I am sitting atop Tikal Temple Four, meditating and taking notes. 

You can see Temples One and Two above the vegetation in the distance, with howler monkeys shrieking at such frightening volume one expects aliens to attack.

I have no service here, no Internet. If you are reading this, it is because someone -- preferably myself, having survived -- has transcribed the notes and perhaps even uploaded the pictures. For the moment, I cannot.

People come to Tikal to read, apparently. The picture I have of Lee at Tikal, adorning the refrigerator in my home some thousands of miles away, is of her sitting on one of these temples amid the acres and acres of them, reading.  

I read segments of the Tao Te Ching today sitting here. Elsewhere, tourists are reading their books, novels, travel guides, sitting on temples. I have no theory of why this should be. 

The ghosts of Mayan princes compel us to read, perhaps. 

I can see the ghosts of Mayan children running amid the temples, playing hide and seek, or ball, thinking of self-sacrifice in their futures.
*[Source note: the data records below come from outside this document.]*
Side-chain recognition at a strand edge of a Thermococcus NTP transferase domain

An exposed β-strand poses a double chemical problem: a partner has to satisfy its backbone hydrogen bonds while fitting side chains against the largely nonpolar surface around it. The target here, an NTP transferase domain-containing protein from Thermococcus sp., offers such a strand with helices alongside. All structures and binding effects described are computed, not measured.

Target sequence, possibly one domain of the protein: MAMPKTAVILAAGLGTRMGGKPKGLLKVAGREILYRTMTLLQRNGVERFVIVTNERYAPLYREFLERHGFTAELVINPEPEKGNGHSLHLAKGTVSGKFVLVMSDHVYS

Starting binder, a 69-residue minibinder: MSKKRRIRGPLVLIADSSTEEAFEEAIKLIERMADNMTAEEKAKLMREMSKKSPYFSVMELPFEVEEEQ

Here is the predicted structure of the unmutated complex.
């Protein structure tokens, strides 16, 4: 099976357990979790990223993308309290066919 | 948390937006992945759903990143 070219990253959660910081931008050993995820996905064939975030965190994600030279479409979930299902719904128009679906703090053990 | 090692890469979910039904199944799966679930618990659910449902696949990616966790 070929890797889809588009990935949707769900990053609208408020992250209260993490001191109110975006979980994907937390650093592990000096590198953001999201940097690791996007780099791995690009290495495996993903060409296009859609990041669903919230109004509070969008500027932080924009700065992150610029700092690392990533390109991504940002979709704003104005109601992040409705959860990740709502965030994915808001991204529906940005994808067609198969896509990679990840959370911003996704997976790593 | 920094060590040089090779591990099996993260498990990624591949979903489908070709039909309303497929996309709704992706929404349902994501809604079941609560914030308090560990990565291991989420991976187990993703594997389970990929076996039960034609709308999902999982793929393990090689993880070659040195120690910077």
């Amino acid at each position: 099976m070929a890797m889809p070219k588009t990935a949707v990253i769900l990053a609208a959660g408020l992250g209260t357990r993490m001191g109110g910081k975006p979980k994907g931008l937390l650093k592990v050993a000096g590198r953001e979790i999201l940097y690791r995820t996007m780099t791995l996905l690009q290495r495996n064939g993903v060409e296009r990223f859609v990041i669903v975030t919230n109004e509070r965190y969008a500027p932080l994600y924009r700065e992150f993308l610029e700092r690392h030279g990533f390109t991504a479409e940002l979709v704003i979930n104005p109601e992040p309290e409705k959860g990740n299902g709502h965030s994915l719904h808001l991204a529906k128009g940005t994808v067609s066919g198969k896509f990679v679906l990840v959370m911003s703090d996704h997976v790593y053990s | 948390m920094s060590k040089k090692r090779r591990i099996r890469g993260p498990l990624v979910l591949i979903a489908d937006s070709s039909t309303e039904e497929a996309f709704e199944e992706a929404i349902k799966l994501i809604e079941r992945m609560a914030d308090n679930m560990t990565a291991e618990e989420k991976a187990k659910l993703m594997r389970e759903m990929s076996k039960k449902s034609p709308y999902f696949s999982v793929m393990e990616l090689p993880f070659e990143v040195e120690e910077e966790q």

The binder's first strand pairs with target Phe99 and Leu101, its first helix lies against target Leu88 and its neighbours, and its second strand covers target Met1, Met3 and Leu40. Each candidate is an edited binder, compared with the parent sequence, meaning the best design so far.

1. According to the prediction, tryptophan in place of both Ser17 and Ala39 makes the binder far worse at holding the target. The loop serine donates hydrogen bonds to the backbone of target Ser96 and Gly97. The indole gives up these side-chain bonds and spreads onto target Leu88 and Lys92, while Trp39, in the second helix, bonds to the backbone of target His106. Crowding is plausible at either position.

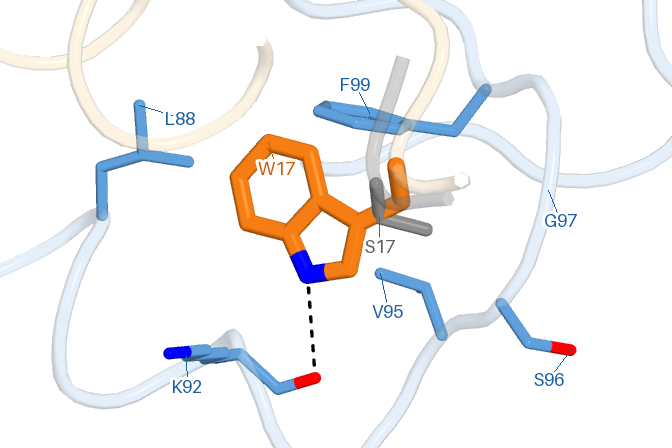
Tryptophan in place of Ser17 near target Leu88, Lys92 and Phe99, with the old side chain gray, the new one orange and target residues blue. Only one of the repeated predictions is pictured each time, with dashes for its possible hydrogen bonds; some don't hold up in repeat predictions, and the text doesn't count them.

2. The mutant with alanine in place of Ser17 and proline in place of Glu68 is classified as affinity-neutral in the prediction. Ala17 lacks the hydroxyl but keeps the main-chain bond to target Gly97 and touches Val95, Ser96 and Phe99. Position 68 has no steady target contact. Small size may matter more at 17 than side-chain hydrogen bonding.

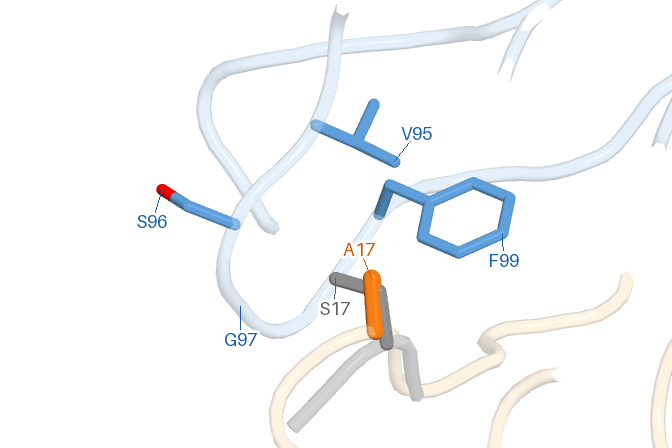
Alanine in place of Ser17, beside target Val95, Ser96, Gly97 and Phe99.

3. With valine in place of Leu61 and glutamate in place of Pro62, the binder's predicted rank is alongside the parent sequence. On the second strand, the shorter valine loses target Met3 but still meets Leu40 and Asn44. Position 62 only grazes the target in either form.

Years ago, at Uxmal in the Yucatan, I practiced Tai Chi in an isolated corner of the ruins, where abides the garden of fertility, stele of erect penises.  Mayans pierced their genitals, not unlike these international hoards of youth who take buses hourly to Tikal today. I overhear them talking of their years of practiced aimlessness, tattoos punctuating various loci, piercings with historical precedent.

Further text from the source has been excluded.